Миша взобрался на воз и увидел, что Федя спит. Начал его будить, но тот что-то бормотал и еще сильнее втягивал голову в полушубок. Миша понял, что такой сон может кончиться смертью. Он схватил друга за руки и толкнул с воза. Мягко шлепнувшись в снег, Федя продолжал лежать неподвижно.
— Федька! Ты с ума сошел! Встань! — закричал испуганным голосом Миша и прыгнул па него. — Нельзя же спать!
Он стал катать его по снегу. Федя потер кулаком глаза и пробормотал:
— Глаза слипаются, в голове какой-то шум.
— Федя, продержись немножко, мы доедем, обязательно доедем, — уговаривал Миша, не отходя от друга ни на шаг.
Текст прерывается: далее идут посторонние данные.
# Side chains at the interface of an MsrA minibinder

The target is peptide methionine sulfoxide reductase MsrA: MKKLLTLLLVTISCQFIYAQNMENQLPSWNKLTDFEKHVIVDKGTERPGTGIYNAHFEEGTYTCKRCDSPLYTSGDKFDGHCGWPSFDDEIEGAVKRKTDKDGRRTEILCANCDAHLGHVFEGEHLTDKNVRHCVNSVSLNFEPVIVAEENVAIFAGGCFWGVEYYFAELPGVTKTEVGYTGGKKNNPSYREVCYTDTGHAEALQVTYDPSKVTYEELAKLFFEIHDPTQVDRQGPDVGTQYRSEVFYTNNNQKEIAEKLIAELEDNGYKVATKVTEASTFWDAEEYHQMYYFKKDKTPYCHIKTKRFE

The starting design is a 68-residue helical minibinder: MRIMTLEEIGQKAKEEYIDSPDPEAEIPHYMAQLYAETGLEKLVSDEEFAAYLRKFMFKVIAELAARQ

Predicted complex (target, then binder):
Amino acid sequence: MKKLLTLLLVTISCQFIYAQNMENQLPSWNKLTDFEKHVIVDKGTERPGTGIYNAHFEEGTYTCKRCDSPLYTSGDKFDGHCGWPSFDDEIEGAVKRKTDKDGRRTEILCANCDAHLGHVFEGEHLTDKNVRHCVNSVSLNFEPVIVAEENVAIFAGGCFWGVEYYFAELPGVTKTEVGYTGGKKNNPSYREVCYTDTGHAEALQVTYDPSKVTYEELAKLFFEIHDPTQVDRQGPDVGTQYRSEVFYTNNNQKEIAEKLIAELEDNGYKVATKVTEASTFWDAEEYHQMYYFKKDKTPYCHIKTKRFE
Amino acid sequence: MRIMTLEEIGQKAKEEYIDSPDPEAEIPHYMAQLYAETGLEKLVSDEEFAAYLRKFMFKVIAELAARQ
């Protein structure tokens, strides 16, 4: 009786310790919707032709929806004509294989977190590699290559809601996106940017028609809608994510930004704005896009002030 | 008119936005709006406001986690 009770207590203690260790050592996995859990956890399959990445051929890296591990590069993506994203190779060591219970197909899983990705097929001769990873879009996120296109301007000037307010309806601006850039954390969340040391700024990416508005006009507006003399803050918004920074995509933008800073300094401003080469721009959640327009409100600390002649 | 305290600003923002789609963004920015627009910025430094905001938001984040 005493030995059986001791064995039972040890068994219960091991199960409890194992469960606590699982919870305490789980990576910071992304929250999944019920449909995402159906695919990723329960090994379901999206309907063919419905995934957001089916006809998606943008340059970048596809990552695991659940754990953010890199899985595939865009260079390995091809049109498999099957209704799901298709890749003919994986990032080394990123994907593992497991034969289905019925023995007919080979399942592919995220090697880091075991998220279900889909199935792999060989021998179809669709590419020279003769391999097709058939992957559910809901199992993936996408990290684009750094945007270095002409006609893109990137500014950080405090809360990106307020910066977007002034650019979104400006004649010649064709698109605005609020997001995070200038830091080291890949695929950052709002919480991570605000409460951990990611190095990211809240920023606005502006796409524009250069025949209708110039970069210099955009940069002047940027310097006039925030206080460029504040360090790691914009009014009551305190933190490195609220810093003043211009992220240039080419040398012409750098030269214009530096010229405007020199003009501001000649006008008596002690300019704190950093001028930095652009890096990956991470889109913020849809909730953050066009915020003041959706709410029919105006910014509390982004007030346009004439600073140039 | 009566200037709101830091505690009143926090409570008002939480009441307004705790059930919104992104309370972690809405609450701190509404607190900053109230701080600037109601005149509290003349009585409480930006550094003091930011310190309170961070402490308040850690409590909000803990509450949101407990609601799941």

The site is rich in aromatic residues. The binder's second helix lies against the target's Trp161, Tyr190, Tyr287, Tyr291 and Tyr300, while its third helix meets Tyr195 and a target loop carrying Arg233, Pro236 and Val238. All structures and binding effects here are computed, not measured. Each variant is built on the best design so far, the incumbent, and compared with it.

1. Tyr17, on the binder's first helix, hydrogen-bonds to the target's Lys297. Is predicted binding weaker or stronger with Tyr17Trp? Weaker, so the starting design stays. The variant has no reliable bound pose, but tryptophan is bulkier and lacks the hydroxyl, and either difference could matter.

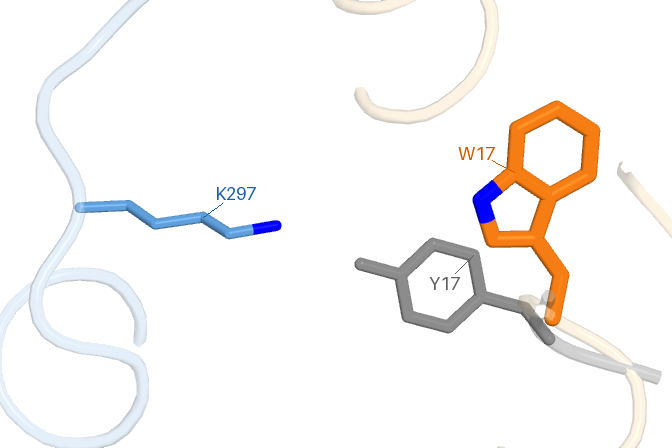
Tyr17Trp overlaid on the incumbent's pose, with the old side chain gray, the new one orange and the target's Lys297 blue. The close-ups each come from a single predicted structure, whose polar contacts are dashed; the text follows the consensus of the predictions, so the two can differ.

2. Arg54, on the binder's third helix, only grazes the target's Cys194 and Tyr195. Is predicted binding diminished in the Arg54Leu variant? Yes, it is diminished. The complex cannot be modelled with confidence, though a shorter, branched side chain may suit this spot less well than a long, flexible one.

Потом он запряг быков, и они снова двинулись в путь навстречу ветру. Кутаясь в полушубок, Федя опять начал дремать. Миша попытался разбудить его, но он, отодвинувшись к самому краю воза, даже не открыл глаз. Жутко стало Мише одному. Коченели руки, будто тысячи игл вонзались в лицо, причиняя нестерпимую боль.
— Встань! — яростно гаркнул он и, размахнувшись, с силой ударил Федю кнутом по спине.
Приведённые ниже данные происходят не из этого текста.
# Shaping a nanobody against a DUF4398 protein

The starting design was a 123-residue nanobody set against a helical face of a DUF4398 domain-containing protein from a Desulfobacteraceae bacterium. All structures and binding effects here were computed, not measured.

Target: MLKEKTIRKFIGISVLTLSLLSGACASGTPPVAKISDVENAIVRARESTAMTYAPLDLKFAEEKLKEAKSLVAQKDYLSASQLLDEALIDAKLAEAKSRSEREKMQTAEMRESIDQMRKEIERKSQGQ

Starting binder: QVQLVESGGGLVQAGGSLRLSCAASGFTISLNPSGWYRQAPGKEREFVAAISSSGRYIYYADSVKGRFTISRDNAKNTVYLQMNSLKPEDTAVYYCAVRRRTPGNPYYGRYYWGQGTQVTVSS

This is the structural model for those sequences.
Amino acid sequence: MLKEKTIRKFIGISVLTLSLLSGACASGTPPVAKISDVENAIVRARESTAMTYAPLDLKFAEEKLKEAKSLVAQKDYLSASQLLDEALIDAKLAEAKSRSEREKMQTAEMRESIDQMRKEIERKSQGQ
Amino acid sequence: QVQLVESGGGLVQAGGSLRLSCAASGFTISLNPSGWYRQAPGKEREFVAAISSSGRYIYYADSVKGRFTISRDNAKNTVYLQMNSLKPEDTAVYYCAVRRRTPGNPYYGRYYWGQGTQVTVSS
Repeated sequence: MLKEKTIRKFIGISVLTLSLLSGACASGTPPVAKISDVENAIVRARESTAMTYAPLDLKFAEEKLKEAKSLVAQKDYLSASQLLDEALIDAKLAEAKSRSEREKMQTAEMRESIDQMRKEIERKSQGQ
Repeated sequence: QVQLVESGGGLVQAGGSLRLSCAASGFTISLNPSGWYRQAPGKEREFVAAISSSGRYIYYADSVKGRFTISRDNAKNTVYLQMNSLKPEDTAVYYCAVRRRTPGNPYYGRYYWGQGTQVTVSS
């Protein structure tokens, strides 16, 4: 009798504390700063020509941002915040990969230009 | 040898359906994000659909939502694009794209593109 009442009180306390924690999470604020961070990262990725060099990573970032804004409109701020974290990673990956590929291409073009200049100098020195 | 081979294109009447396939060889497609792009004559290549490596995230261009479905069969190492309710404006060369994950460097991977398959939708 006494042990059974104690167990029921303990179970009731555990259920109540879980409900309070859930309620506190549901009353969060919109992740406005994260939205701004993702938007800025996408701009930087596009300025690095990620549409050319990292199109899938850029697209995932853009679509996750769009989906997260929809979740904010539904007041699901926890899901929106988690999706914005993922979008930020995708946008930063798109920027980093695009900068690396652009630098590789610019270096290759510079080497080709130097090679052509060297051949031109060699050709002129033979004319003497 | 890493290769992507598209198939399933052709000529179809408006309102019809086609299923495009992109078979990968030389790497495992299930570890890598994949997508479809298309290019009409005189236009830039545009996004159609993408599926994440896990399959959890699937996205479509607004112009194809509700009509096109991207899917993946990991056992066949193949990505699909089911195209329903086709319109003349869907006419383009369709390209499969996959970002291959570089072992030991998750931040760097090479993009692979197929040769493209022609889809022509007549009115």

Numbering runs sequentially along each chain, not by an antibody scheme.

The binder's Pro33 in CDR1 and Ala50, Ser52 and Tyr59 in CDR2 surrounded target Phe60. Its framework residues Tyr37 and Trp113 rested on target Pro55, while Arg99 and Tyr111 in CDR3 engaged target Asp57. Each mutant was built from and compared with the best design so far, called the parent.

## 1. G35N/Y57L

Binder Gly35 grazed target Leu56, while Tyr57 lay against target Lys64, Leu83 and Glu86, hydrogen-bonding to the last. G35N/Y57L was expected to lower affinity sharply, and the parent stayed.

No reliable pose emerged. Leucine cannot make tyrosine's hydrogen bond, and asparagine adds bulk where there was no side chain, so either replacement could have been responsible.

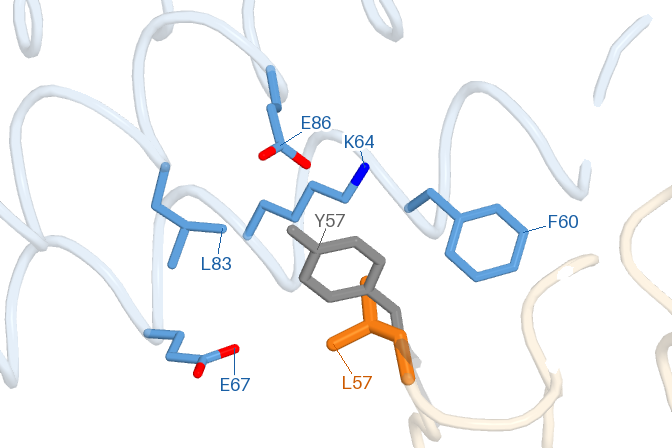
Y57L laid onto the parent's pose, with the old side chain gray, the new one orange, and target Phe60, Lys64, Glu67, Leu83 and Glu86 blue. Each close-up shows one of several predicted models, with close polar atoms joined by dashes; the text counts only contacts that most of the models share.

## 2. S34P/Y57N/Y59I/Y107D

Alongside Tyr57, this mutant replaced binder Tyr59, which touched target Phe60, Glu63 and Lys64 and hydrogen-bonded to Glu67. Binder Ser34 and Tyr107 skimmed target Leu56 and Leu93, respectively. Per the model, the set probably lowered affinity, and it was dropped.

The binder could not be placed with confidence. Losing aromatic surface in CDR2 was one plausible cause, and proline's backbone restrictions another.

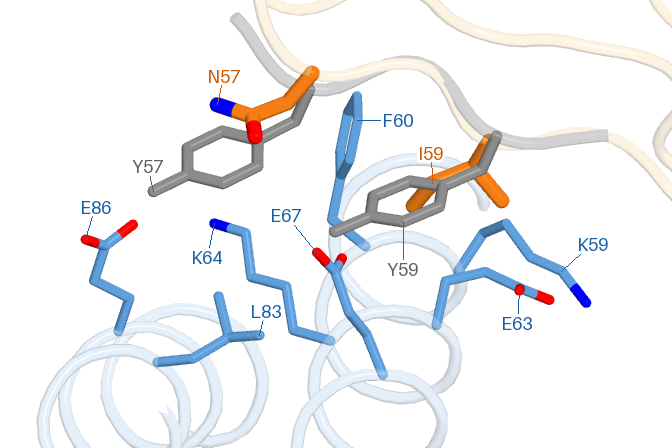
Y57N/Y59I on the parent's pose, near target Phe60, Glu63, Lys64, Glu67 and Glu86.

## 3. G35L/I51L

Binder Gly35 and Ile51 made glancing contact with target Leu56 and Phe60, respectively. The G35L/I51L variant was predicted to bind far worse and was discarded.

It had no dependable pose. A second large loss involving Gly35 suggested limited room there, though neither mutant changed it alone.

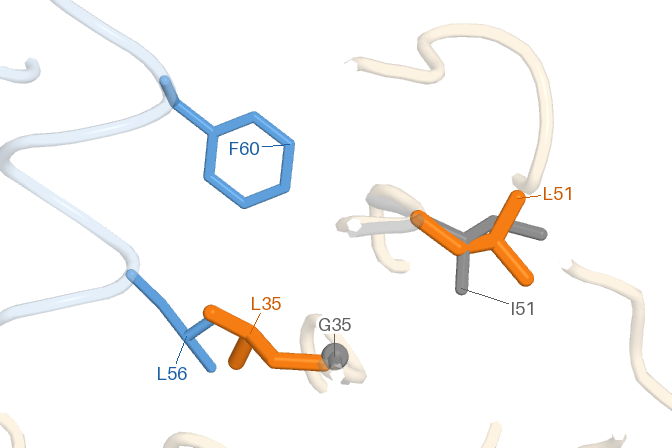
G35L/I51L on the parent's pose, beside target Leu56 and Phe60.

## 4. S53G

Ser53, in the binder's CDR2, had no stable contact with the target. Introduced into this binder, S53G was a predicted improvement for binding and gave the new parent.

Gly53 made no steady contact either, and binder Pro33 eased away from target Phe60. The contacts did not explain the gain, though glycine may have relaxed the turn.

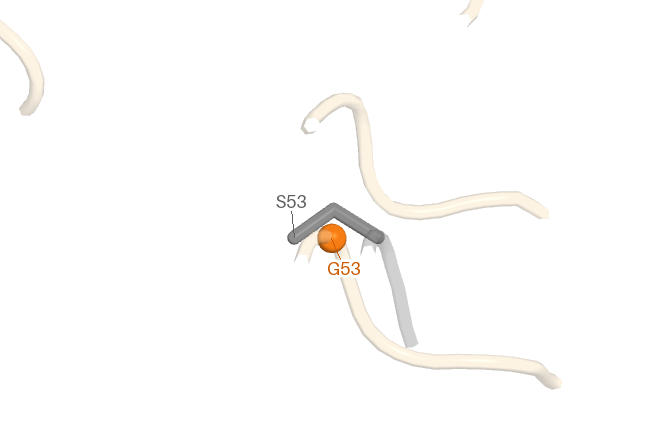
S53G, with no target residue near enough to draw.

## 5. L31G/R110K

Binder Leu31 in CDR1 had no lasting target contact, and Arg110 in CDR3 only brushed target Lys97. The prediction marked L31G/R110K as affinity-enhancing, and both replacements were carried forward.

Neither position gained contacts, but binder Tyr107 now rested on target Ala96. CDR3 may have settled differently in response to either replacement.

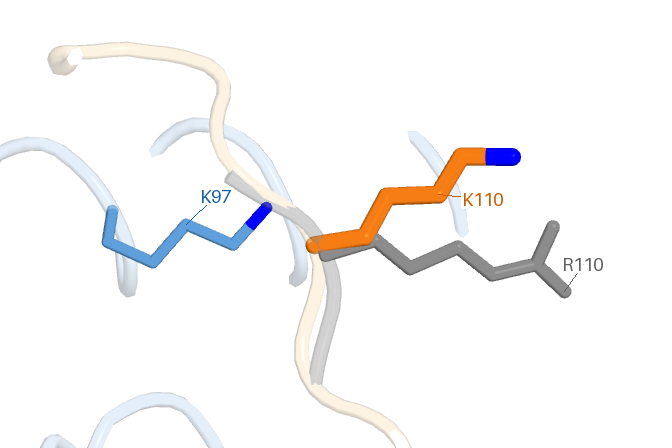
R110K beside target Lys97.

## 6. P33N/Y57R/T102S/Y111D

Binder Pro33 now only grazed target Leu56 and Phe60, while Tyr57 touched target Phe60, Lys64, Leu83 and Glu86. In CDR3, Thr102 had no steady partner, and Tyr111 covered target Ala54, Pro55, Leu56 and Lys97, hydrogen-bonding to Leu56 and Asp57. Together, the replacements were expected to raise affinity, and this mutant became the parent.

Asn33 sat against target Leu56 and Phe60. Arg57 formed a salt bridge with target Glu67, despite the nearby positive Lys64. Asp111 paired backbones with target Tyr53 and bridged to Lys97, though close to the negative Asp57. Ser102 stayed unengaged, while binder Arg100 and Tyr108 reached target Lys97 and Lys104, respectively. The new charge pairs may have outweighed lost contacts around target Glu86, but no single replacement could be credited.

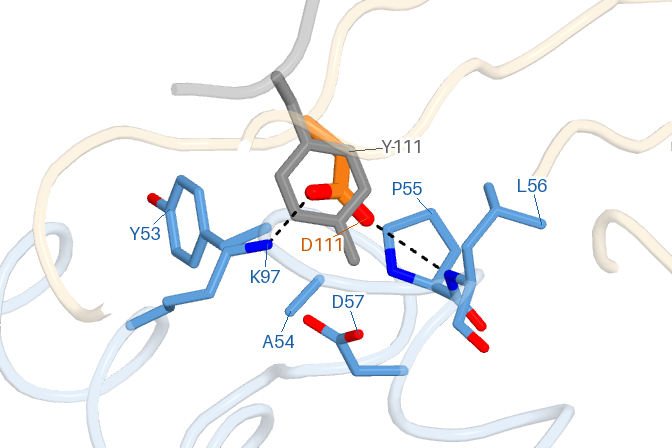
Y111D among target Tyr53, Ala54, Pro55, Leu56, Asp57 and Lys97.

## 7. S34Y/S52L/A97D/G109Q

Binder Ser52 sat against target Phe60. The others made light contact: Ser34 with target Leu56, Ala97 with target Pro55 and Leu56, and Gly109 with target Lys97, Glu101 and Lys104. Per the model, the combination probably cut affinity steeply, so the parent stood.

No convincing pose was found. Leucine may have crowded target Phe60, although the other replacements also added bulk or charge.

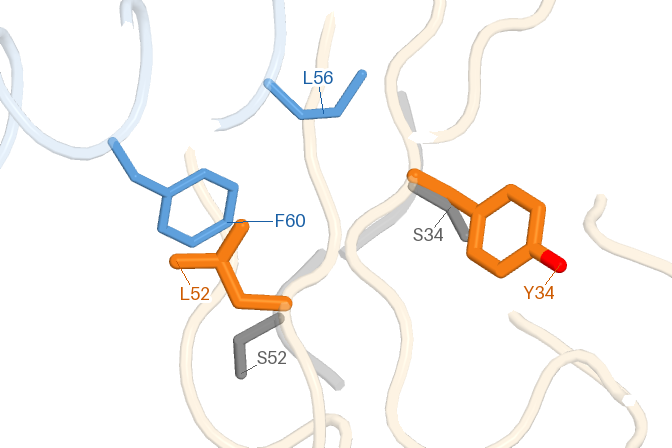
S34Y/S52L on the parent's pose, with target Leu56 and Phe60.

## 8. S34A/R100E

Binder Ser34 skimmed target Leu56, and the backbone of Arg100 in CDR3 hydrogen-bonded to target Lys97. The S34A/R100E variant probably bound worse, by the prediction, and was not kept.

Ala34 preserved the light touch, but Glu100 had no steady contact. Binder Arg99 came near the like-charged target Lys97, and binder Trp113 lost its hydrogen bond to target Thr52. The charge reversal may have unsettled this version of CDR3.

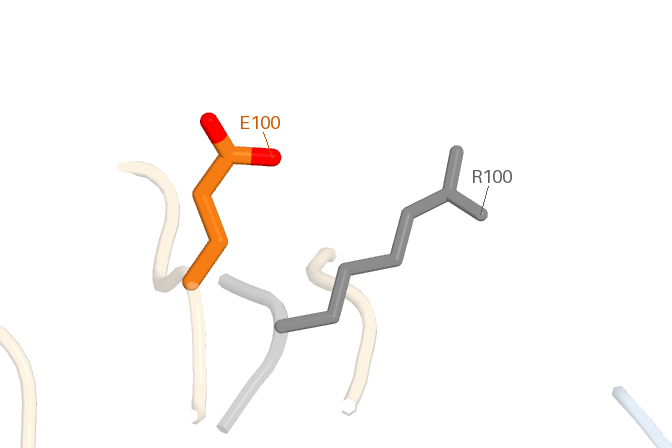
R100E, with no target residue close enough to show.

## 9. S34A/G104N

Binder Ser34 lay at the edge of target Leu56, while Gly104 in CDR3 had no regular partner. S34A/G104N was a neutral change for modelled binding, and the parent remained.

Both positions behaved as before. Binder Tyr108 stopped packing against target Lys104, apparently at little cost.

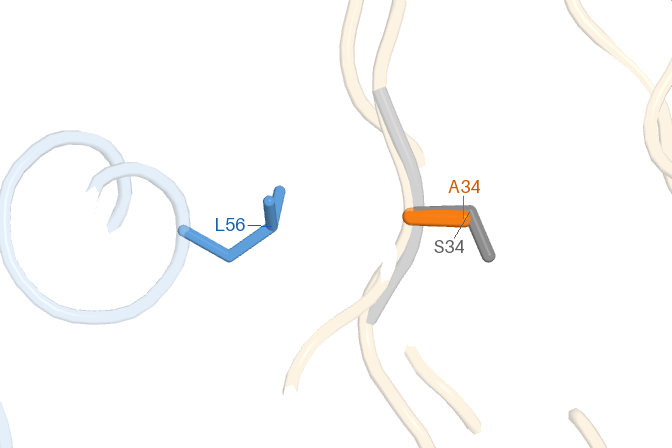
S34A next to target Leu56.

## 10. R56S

Тот дернулся как ужаленный, открыл сонные глаза и как-то жалобно проговорил — Ну что ты пристал ко мне, я не сплю, я все слышу.
И тогда Миша снова толкнул его с воза. Упав в снег, Федя неуклюже поднялся и, с трудом переставляя ноги, поплелся следом за возом.
— Пройдись, разогреешься немного, — подбадривал его Миша. — Для тебя же лучше.
Вскоре Федя, споткнувшись, упал. Лоб у него покрылся испариной, дышал он тяжело, с хрипотцой.
Миша остановил быков и подошел к нему.
— Не могу больше идти, ноги не двигаются, — простонал Федя.
— Теперь садись на сани, — распорядился Миша, помогая другу встать.
Подняв воротник полушубка, Лукич сидел рядом с Захаром Петровичем и, пряча в ладонях цигарку, вспоминал о прожитом: приятном и грустном.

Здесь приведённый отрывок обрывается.